▸ **EXERCISE OBJECTIVE**: Your job with the data below is to output exactly the lines from the one holding "The starting minibinder, 71" down to the one holding "Consultant: Drop it;", both included, and no others.

▸ **WORKING DATA**:
::::::::

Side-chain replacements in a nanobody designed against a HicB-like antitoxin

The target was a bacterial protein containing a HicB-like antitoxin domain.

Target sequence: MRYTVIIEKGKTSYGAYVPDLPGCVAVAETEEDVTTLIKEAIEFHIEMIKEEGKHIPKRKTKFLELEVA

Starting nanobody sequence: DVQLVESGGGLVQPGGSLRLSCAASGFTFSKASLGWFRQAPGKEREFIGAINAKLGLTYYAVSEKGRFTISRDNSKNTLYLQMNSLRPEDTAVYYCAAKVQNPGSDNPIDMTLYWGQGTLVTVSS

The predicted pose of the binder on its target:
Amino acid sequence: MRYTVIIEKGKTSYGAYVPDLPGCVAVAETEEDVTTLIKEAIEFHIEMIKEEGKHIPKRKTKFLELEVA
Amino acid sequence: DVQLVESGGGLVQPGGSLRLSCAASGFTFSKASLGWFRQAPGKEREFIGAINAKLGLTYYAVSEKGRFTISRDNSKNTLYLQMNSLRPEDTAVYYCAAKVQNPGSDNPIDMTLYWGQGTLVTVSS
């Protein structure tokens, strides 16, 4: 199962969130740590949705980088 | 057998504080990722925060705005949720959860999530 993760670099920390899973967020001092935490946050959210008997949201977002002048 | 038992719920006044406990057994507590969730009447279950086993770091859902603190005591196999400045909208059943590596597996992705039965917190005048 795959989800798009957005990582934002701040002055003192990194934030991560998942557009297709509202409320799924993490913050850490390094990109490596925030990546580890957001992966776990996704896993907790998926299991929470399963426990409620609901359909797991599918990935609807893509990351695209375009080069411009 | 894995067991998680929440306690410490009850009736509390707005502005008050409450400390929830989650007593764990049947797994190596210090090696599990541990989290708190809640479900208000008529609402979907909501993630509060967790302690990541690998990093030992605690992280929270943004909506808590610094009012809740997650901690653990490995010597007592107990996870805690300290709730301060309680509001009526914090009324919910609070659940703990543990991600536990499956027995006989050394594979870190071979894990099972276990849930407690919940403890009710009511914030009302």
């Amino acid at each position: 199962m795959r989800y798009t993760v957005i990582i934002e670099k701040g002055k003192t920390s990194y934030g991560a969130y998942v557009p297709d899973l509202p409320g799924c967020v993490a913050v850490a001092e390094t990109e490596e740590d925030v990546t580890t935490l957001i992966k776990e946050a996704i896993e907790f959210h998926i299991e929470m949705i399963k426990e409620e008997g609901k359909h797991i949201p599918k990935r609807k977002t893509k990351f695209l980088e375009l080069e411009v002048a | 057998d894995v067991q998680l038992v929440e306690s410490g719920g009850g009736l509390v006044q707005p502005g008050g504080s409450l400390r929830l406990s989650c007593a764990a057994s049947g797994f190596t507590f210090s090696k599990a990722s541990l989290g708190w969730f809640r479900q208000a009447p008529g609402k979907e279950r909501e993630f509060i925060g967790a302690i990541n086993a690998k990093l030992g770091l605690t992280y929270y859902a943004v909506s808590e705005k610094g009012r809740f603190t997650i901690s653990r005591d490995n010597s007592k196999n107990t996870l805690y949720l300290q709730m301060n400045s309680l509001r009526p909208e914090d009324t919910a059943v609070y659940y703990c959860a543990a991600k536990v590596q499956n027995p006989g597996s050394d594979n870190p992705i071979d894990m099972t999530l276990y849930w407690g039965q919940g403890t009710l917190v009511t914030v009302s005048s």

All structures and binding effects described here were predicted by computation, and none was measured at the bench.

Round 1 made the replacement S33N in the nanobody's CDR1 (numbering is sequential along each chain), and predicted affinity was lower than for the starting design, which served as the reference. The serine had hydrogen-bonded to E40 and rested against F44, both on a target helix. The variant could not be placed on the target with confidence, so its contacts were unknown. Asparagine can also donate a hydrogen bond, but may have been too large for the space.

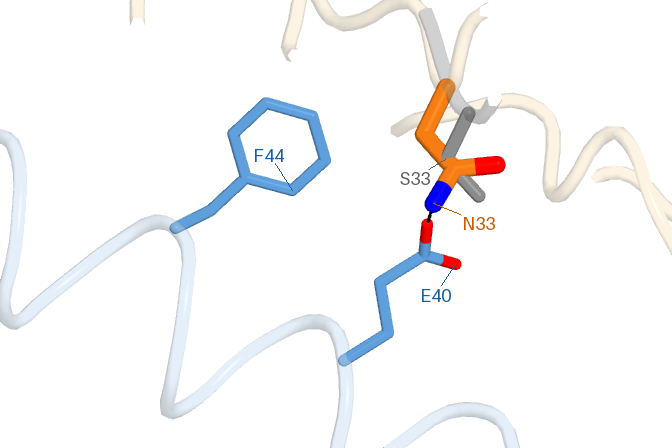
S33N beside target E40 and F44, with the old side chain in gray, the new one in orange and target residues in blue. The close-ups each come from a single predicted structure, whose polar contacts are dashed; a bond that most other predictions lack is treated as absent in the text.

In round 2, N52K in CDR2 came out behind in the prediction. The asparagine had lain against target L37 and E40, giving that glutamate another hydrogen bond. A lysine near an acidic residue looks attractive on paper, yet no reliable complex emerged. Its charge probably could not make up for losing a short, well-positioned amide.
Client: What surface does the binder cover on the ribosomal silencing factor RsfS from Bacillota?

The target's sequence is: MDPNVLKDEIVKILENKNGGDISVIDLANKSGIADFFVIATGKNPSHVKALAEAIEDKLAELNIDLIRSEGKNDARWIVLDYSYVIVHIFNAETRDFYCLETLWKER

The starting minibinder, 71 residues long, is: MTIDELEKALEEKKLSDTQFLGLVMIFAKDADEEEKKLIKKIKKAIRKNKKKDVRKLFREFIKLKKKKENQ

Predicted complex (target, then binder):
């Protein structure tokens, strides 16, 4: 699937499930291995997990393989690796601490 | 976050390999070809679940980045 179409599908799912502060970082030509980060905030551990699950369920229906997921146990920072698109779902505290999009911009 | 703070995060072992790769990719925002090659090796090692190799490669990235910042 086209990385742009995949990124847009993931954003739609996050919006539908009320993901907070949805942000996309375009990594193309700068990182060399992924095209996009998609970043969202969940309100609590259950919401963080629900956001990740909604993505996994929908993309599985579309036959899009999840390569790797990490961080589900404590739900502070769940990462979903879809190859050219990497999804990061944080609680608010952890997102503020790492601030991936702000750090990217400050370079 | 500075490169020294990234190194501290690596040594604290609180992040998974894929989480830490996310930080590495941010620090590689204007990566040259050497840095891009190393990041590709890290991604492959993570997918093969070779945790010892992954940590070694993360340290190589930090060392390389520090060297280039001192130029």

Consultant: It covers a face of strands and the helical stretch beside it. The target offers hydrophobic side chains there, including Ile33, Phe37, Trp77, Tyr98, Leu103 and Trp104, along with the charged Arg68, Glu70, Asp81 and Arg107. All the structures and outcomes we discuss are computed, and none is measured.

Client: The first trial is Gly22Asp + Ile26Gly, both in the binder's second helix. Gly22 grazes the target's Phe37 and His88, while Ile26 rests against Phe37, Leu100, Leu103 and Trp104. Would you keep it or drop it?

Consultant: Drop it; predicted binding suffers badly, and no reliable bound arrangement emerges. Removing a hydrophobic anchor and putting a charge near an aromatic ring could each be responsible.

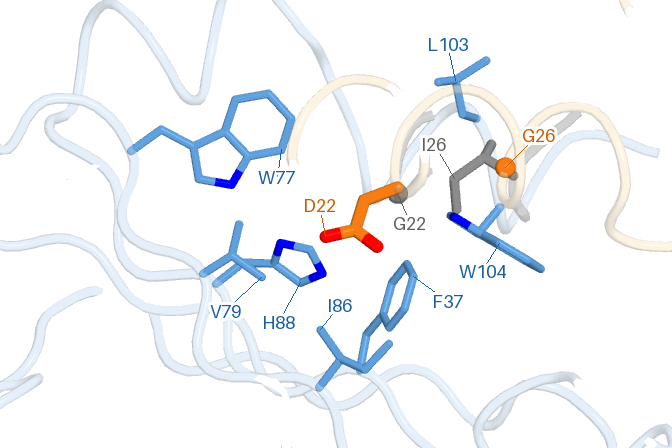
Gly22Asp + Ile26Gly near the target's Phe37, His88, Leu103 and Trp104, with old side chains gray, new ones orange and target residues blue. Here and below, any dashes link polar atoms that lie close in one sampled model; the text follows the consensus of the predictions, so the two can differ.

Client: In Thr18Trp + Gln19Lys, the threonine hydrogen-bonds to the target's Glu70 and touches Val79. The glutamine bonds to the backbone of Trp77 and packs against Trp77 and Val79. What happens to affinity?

::::::::

▸ **ANSWER FOR THE TASK**:
The starting minibinder, 71 residues long, is: MTIDELEKALEEKKLSDTQFLGLVMIFAKDADEEEKKLIKKIKKAIRKNKKKDVRKLFREFIKLKKKKENQ

Predicted complex (target, then binder):
């Protein structure tokens, strides 16, 4: 699937499930291995997990393989690796601490 | 976050390999070809679940980045 179409599908799912502060970082030509980060905030551990699950369920229906997921146990920072698109779902505290999009911009 | 703070995060072992790769990719925002090659090796090692190799490669990235910042 086209990385742009995949990124847009993931954003739609996050919006539908009320993901907070949805942000996309375009990594193309700068990182060399992924095209996009998609970043969202969940309100609590259950919401963080629900956001990740909604993505996994929908993309599985579309036959899009999840390569790797990490961080589900404590739900502070769940990462979903879809190859050219990497999804990061944080609680608010952890997102503020790492601030991936702000750090990217400050370079 | 500075490169020294990234190194501290690596040594604290609180992040998974894929989480830490996310930080590495941010620090590689204007990566040259050497840095891009190393990041590709890290991604492959993570997918093969070779945790010892992954940590070694993360340290190589930090060392390389520090060297280039001192130029």

Consultant: It covers a face of strands and the helical stretch beside it. The target offers hydrophobic side chains there, including Ile33, Phe37, Trp77, Tyr98, Leu103 and Trp104, along with the charged Arg68, Glu70, Asp81 and Arg107. All the structures and outcomes we discuss are computed, and none is measured.

Client: The first trial is Gly22Asp + Ile26Gly, both in the binder's second helix. Gly22 grazes the target's Phe37 and His88, while Ile26 rests against Phe37, Leu100, Leu103 and Trp104. Would you keep it or drop it?

Consultant: Drop it; predicted binding suffers badly, and no reliable bound arrangement emerges. Removing a hydrophobic anchor and putting a charge near an aromatic ring could each be responsible.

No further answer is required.